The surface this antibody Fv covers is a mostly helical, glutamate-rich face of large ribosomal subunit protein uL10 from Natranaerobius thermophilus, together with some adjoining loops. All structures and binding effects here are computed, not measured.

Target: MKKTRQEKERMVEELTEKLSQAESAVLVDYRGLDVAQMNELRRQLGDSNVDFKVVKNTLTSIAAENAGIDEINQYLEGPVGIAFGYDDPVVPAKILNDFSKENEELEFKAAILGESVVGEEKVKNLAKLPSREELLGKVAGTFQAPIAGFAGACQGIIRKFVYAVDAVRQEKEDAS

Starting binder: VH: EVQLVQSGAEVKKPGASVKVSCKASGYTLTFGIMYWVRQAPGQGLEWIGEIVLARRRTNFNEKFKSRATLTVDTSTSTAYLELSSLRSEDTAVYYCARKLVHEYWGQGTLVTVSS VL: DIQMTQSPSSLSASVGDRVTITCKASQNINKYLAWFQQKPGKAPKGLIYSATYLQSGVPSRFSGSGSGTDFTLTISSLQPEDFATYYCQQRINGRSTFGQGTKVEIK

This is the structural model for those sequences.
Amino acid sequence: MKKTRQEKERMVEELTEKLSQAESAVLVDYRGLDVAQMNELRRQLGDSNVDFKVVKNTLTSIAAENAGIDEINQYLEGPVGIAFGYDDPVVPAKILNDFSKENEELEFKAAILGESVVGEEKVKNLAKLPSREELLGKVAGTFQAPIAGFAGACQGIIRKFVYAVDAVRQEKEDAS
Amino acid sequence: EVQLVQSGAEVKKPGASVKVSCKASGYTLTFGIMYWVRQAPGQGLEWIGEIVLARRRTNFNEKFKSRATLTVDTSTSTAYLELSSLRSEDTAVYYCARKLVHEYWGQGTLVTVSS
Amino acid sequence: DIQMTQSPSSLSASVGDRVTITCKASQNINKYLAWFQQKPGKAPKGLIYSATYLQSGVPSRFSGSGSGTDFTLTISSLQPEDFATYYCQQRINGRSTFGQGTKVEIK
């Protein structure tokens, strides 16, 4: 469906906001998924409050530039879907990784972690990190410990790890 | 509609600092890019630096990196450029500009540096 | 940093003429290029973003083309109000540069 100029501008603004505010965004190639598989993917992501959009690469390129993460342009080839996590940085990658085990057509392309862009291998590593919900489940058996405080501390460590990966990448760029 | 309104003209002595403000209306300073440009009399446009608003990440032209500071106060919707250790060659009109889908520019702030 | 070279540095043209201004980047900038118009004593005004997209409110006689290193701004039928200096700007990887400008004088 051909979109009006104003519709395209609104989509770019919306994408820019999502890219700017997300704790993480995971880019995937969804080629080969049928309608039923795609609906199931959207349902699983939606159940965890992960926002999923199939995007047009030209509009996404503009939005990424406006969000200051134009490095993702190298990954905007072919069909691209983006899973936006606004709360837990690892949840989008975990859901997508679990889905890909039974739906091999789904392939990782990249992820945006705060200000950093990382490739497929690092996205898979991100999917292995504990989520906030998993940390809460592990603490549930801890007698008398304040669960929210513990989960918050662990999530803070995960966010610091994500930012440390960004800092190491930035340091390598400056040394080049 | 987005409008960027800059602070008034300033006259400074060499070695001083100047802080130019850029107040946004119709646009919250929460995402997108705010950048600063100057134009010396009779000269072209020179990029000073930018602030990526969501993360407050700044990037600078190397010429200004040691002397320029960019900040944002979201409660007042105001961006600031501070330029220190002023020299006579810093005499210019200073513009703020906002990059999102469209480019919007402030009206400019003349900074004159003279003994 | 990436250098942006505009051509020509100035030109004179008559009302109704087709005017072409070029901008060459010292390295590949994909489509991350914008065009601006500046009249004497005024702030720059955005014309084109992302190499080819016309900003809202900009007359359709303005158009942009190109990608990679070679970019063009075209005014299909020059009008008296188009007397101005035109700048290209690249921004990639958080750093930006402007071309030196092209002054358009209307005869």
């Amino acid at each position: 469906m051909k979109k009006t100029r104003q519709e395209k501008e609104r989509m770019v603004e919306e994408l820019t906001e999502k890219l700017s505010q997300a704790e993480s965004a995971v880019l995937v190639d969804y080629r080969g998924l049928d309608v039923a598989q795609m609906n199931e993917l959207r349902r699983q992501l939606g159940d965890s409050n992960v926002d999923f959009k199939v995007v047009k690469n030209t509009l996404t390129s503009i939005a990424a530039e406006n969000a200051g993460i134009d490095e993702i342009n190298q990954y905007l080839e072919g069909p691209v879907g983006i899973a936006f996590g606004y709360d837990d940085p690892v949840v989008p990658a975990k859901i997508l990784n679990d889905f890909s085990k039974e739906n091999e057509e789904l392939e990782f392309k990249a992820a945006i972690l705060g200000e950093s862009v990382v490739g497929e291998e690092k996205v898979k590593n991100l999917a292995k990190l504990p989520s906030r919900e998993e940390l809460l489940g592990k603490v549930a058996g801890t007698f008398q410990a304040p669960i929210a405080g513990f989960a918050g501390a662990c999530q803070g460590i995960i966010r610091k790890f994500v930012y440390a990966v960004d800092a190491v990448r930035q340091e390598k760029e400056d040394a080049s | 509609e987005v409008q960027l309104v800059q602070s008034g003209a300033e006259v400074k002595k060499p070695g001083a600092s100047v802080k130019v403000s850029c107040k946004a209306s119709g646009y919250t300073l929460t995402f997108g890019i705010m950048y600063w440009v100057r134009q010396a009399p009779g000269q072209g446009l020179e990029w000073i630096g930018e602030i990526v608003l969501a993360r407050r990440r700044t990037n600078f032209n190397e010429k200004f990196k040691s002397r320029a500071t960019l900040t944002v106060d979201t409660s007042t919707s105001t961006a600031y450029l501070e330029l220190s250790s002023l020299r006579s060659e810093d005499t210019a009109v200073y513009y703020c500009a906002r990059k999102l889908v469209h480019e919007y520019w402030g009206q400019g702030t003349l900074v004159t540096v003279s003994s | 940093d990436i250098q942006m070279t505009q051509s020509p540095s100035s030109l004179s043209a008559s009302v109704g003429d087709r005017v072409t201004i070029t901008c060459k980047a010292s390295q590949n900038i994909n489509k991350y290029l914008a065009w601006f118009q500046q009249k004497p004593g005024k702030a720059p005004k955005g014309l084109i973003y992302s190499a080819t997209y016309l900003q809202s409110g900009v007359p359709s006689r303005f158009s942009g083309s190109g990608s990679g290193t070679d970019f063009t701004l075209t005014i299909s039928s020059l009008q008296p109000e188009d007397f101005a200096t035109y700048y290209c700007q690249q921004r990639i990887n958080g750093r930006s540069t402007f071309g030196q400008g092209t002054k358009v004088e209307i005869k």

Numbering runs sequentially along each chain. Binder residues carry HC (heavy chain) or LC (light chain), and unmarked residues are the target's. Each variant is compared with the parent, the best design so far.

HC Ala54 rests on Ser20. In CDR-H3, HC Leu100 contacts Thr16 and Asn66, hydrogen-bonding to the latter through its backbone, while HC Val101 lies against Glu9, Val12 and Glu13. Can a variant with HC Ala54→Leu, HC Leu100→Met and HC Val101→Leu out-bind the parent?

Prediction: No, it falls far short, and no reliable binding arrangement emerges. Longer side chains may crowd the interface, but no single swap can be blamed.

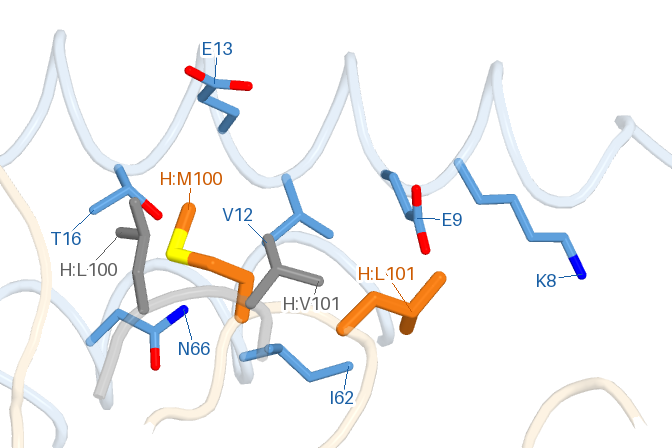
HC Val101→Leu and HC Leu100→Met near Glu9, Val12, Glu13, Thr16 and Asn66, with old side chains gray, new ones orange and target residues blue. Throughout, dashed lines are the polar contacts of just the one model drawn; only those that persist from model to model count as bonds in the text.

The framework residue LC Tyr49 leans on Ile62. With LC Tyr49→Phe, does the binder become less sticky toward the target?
-- -- --
> [To do]:
Take from the listing every line in which the word "EVQLVQSGAEVKKPGASVKVSCKASGYTLTFGIMYWVRQAPGQGLEWIGEIVLARRRTNFNEKFKSRATLTVDTSTSTAYLELSSLRSEDTAVYYCARKLVHEYWGQGTLVTVSS" appears.

> [Your response]:
Starting binder: VH: EVQLVQSGAEVKKPGASVKVSCKASGYTLTFGIMYWVRQAPGQGLEWIGEIVLARRRTNFNEKFKSRATLTVDTSTSTAYLELSSLRSEDTAVYYCARKLVHEYWGQGTLVTVSS VL: DIQMTQSPSSLSASVGDRVTITCKASQNINKYLAWFQQKPGKAPKGLIYSATYLQSGVPSRFSGSGSGTDFTLTISSLQPEDFATYYCQQRINGRSTFGQGTKVEIK
Amino acid sequence: EVQLVQSGAEVKKPGASVKVSCKASGYTLTFGIMYWVRQAPGQGLEWIGEIVLARRRTNFNEKFKSRATLTVDTSTSTAYLELSSLRSEDTAVYYCARKLVHEYWGQGTLVTVSS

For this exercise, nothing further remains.